Paris, capitale européenne des migrants
En matière d’accueil, la Ville lumière se veut innovante. Sera-t-elle une exception ou un modèle à l’échelle européenne ?
Paris a connu début juillet une énième opération d’évacuation des campements de migrants. La place Stalingrad et la porte de la Chapelle incarnent la tiers-mondisation et la bidonvillisation de quartiers de la capitale. Localement, exaspération et accablement sont de mise face à l’accumulation et à la répétition des phénomènes. Internationalement, Paris surprend, positivement ou négativement, dans sa gestion volontariste des migrants. Mais d’abord, de qui parle-t-on ? Issus de pays en développement, en difficulté, en guerre, les individus, les familles, les enfants qui campent, décampent et reviennent camper relèvent, en fait, de deux catégories : soit ils sont demandeurs d’asile ou réfugiés quand ce statut leur a été accordé, soit ils sont clandestins, illégaux, sans papiers, sans demande d’asile ou sans raison de demander l’asile.
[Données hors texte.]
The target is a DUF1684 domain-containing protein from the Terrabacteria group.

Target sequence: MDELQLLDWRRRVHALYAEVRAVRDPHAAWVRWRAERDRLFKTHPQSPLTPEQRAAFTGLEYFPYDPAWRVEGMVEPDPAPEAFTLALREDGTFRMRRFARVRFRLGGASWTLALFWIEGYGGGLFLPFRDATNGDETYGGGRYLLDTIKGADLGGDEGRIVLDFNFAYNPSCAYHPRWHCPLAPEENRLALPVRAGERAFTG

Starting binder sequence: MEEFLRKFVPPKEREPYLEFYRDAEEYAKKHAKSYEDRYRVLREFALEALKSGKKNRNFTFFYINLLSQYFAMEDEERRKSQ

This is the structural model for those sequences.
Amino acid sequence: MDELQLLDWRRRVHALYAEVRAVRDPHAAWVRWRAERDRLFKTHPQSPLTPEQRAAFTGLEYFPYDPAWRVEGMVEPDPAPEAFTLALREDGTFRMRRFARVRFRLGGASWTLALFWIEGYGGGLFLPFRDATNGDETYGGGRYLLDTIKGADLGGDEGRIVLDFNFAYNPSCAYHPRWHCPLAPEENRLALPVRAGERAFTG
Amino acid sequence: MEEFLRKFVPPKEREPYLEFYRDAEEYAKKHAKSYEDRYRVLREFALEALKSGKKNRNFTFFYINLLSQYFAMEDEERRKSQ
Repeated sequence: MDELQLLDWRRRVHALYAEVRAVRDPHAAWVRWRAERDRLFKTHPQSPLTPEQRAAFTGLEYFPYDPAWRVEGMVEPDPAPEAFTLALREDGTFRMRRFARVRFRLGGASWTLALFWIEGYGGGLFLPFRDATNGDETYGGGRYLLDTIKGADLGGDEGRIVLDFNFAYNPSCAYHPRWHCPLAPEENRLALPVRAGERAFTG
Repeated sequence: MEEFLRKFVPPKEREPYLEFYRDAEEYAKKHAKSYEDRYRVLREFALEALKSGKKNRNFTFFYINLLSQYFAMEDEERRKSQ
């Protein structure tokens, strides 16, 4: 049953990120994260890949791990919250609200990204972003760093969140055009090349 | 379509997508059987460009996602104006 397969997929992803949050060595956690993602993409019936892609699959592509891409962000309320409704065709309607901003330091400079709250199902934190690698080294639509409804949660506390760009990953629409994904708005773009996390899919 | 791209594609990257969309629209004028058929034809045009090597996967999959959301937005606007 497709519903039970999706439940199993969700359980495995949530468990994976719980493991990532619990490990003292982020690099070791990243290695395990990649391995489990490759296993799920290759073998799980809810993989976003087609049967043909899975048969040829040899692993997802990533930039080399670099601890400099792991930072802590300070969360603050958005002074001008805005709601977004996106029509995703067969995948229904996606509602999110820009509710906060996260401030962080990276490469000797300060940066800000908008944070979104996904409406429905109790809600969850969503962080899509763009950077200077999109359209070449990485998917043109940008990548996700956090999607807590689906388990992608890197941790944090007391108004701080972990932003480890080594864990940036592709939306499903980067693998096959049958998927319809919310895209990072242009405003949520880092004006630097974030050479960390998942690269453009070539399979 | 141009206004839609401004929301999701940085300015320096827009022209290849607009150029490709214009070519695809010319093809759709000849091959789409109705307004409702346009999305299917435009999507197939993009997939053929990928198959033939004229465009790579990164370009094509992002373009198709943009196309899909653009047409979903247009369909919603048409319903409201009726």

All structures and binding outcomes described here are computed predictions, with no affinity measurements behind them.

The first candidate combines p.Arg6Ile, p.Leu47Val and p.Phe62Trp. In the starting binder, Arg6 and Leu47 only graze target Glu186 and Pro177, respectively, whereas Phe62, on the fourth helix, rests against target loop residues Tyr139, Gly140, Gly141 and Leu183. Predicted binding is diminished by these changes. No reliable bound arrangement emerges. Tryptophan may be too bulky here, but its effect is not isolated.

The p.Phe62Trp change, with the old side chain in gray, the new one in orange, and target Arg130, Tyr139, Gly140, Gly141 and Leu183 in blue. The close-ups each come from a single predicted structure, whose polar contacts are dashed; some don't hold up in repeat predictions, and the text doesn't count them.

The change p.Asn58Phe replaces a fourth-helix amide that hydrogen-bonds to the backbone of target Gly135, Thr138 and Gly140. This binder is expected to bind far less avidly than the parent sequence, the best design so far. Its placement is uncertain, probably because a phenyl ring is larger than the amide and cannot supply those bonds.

De bonnes âmes soulignent des zones grises, intermédiaires, complexes à évaluer et établir. Mais la chose, sur le papier et dans le marbre du droit, est simple : soit ces migrants sont dans une situation qui les autorise à rester sur le territoire et qui commande l’action de la France pour les accueillir dignement, soit ils ne le sont pas. En tout cas, Paris a décidé d’agir, pour tous ces migrants, en créant notamment un centre humanitaire et en demandant la mobilisation de foyers d’accueil et d’orientation un peu partout en France. Il y a là du neuf. Il y a là aussi de l’ancien, avec un dilemme auquel Paris se confronte invaria- blement. La Ville lumière, au moins à l’échelle européenne, compte parmi les plus tolérantes et innovantes face aux diverses formes de dénuement. Son problème, multiséculaire, consiste à savoir si d’autres villes la suivront ou bien si ces autres villes se défausseront sur ses innovations.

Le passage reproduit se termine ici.